Journal of Physical Chemistry A, Vol.124, No.37, 7478-7490, 2020
Helix-Coil Transition at a Glycine Following a Nascent alpha-Helix: A Synergetic Guidance Mechanism for Helix Growth
A detailed understanding of forces guiding the rapid folding of a polypeptide from an apparently random coil state to an ordered alpha-helical structure following the rate-limiting preorganization of the initial three residue backbones into helical conformation is imperative to comprehending and regulating protein folding and for the rational design of biological mimetics. However, several details of this process are still unknown. First, although the helix-coil transition was proposed to originate at the residue level (J. Chem. Phys. 1959, 31, 526-535; J. Chem. Phys. 1961, 34, 1963-1974), all helix-folding studies have only established it between time-averaged bulk states of a long-lived helix and several transiently populated random coils, along the whole helix model sequence.

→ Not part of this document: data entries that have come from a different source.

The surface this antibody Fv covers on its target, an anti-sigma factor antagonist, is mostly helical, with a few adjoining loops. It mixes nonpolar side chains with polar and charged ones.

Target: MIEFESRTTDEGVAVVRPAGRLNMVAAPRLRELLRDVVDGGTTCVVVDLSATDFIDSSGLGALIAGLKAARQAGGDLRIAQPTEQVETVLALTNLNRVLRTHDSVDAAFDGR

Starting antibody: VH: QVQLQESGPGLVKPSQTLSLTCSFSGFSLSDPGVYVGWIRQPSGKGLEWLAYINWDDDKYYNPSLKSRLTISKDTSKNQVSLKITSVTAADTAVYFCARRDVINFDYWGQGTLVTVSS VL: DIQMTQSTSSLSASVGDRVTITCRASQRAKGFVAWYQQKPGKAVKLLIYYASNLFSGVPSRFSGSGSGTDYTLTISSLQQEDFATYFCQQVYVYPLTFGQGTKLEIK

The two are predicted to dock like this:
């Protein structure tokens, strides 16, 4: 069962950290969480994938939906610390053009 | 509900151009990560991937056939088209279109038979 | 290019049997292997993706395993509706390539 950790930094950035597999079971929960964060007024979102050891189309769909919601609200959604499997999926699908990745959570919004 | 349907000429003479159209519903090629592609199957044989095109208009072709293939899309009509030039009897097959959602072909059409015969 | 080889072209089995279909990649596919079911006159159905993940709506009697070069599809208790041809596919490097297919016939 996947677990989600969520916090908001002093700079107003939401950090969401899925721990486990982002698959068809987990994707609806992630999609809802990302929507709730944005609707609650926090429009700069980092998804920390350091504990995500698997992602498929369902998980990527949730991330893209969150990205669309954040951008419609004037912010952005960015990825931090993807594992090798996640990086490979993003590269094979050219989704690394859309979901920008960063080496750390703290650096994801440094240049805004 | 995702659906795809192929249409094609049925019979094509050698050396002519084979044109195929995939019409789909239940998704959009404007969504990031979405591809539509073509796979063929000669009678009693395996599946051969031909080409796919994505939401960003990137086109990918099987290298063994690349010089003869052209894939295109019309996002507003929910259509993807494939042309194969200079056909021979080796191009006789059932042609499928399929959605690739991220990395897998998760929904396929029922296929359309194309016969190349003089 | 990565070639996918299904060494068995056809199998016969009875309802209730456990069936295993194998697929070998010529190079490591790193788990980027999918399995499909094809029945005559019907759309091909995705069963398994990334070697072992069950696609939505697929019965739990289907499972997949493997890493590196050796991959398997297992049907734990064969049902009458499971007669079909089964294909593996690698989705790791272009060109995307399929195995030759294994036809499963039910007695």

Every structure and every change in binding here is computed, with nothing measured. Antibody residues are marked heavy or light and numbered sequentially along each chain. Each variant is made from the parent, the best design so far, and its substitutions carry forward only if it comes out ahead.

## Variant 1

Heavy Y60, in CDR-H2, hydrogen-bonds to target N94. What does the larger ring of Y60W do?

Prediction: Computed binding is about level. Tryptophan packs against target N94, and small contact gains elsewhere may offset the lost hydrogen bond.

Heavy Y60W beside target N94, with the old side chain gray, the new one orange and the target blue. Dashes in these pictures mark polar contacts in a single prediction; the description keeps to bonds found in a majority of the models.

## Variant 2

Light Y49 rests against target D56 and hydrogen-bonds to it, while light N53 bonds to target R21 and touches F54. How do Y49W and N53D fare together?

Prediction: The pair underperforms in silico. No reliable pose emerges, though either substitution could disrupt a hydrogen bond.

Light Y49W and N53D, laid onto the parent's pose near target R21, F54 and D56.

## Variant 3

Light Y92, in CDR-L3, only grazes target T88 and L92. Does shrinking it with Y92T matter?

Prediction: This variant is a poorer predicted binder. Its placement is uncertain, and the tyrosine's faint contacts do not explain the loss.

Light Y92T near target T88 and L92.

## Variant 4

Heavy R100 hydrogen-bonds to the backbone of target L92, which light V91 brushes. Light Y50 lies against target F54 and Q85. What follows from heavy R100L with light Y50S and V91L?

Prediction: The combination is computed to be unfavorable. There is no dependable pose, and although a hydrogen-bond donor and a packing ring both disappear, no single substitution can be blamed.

Second, the predominant thermodynamic forces driving either this two-state transition or the faster helix growth following helix nucleation are still unclear. Third, the conformational space of the random coil state is not well-defined unlike its corresponding alpha-helix. Here we investigate the restrictions placed on the conformational space of a Gly residue backbone, as a result of it immediately succeeding a nascent ahelical turn. Analyses of the temperature-dependent ID-, 2D-NMR, FT-IR, and CD spectra and GROMACS MD simulation trajectory of a Gly residue backbone following a model alpha-helical turn, which is artificially rigidified by a covalent hydrogen bond surrogate, reveal that: (i) the alpha-helical turn guides the phi torsion of the Gly exclusively into either a predominantly populated entropically favored alpha-helical (alpha-phi) state or a scarcely populated random coil (RC-phi) state; (ii) the alpha-phi state of Gly in turn favors the stability of the preceding alpha-helical turn, while the RC-phi state disrupts it, revealing an entropy-driven synergetic guidance for helix growth in the residue following helix nucleation. The applicability of a current synergetic guidance mechanism to explain rapid helix growth in folded and unfolded states of proteins and helical peptides is discussed.